My company builds and delivers composite applications for SAP customers. Not one of them has ever asked us for a definition of a composite application or if what we are building is indeed a true mashup. The question “are you using HTTP/REST/SOAP/RSS/XML/ATOM?” has not been asked even once. What they are asking us are questions like “will your application make our sales operations process better?” and “our account planning cycle takes too long - how can you shorten it?”

No disrespect to Anthony Bradley, but seriously, why should customers care for vendors’ descriptions of their offerings?

SOA, Composite applications and ……Baseball !!!

Saturday, March 21st, 2009

Do you know what Derek Jeter’s batting average is? Against Red Sox? In the 9th inning? When Yankees are trailing by 1? And the count is 1 ball 2 strikes?

Does anyone care? If you ask me today, in March, the answer is no. But wait till Yankees are trailing Red Sox by 1 and Derek Jeter is batting with runners on 2nd and 3rd in the 9th inning of a game in September.
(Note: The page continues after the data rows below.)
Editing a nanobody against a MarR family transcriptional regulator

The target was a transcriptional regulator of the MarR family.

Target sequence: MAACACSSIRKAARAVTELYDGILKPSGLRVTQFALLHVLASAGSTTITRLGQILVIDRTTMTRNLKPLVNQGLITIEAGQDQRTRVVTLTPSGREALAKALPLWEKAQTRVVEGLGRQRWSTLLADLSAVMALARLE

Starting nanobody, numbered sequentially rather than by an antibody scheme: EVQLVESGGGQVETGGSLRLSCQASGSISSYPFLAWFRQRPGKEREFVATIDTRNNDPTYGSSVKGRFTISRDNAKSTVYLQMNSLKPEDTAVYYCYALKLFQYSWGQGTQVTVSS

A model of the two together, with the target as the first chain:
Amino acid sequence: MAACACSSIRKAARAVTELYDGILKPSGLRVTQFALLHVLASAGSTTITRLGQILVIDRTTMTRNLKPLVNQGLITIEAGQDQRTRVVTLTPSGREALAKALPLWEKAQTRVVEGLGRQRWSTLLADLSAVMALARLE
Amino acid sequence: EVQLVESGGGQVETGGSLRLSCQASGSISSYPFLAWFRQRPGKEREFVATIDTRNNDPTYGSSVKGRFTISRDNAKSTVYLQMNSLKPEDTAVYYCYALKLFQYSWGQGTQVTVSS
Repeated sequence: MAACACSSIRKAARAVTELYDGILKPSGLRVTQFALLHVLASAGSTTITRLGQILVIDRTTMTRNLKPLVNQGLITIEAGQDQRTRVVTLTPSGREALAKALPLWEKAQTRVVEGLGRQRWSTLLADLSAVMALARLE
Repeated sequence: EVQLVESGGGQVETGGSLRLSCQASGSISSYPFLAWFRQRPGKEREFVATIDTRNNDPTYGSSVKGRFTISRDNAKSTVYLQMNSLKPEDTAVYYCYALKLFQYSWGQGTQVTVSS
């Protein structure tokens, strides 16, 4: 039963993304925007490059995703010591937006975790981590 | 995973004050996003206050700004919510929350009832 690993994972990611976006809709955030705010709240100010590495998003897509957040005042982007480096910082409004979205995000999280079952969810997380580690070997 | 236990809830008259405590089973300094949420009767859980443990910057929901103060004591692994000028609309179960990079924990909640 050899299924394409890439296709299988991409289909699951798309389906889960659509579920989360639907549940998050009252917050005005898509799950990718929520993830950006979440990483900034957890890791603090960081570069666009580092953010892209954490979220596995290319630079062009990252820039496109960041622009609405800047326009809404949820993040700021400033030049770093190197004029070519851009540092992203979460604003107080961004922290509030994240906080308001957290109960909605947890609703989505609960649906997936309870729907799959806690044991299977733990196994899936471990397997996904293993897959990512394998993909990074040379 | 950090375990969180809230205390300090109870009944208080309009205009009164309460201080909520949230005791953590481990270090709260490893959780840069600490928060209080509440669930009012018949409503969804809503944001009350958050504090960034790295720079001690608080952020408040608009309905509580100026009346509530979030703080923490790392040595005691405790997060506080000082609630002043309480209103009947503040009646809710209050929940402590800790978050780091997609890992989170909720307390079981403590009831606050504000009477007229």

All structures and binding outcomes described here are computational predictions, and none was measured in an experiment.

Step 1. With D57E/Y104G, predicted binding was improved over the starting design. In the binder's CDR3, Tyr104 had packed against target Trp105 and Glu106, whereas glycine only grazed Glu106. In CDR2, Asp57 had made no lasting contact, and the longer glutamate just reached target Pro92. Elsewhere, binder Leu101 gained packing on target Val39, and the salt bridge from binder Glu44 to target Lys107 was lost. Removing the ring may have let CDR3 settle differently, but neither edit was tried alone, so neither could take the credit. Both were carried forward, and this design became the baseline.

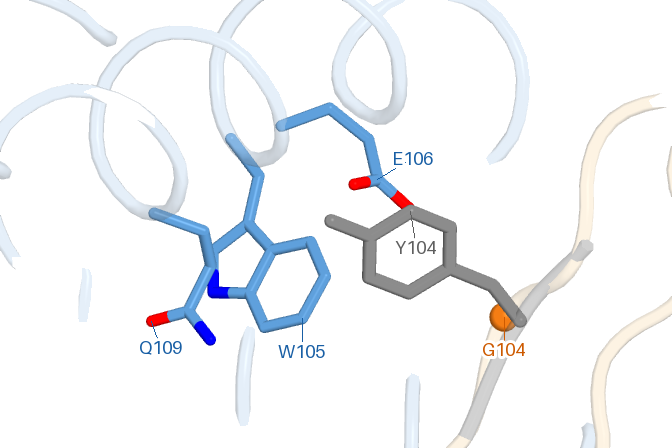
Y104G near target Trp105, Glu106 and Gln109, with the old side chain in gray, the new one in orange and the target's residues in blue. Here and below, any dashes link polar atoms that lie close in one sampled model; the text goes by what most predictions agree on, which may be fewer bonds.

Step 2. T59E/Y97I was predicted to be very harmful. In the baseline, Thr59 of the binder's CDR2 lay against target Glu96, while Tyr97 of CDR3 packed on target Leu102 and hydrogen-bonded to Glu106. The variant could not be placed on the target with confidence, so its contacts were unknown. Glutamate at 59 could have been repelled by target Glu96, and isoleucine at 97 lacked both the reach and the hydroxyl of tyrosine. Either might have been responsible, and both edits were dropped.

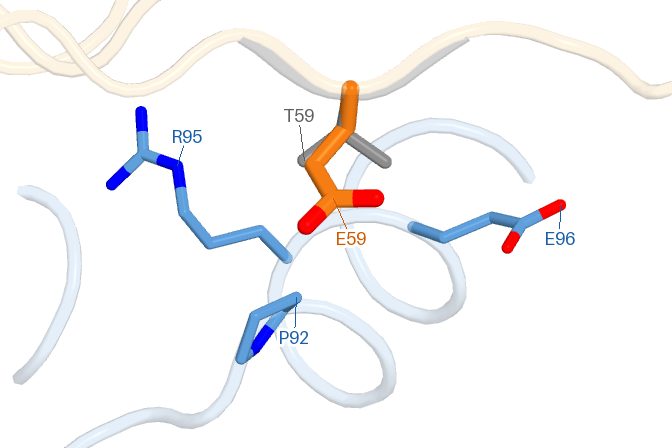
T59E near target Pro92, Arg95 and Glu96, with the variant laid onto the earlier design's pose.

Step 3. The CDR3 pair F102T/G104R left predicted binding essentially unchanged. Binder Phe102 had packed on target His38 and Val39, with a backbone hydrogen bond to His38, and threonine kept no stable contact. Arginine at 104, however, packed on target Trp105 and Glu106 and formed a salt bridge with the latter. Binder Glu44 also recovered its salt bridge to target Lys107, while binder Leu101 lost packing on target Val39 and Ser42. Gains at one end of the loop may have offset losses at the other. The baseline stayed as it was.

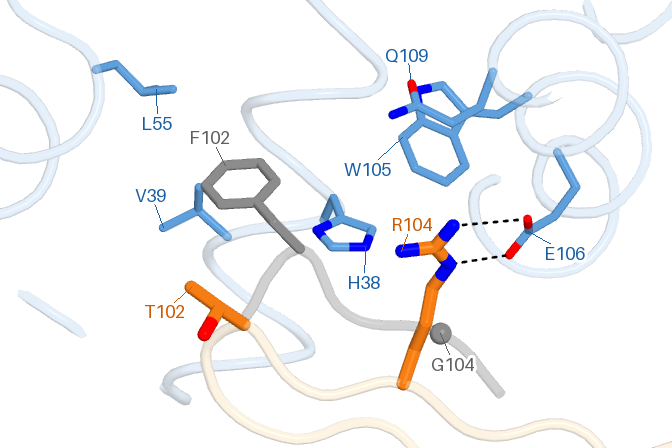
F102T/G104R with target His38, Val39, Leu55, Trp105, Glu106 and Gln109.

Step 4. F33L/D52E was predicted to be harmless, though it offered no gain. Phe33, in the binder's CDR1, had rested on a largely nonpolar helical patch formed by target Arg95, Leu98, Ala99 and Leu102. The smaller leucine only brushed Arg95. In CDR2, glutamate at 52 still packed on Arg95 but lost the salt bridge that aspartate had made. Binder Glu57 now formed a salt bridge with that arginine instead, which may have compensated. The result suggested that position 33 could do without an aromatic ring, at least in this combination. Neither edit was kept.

At that instant I care.

Sports statistics/analytics are quite frankly meaningless unless you happen to be a very small group of die hard sports nut like me. But put those analytics in context and then suddenly you have a much wider audience who can benefit from the cool analytics and stats. ESPN’s Gamecast (live baseball scorecard) is a perfect example of a really powerful composite application – live scores with situational analytics/stats all in one place. Fantasy games is another great example of composite applications that widen the use of ESPN’s traditional assets – live scores with analytics/stats.

What does this mean to the business world? Just think of all the great BI analytics and reports that SAP customers have invested in. They have spent millions in gathering data and building intelligence over a period of time. The problem? How many users use this intelligence with the fancy pivot tables, drill downs and slice and dice views? Probably 2% who have the training and the knowledge of how to run those fancy reports.

For example you might have a great BI report that gives you the break down of sales by product category for the last 3 years. Yeah, its a cool report. But put that in the hands of the Sales person who is preparing for the visit to a prospect in the Hospitality industry, it is invaluable. Your sales person now suddenly knows what products/solutions to concentrate upon during the sales call. And yes, don’t ask the sales people to go figure out the SIC code of the customer from CRM system, and then run a BW query (if you remember the query name) with the SIC code as the input. They will not do it. I know I wouldn’t.

What you need is the ESPN Gamecast type composite application that delivers this Situational and actionable intelligence to the sales person when he/she is preparing for the sales call.

What makes this possible? Without breaking the bank? SOA and Composite applications – of course. More on that later.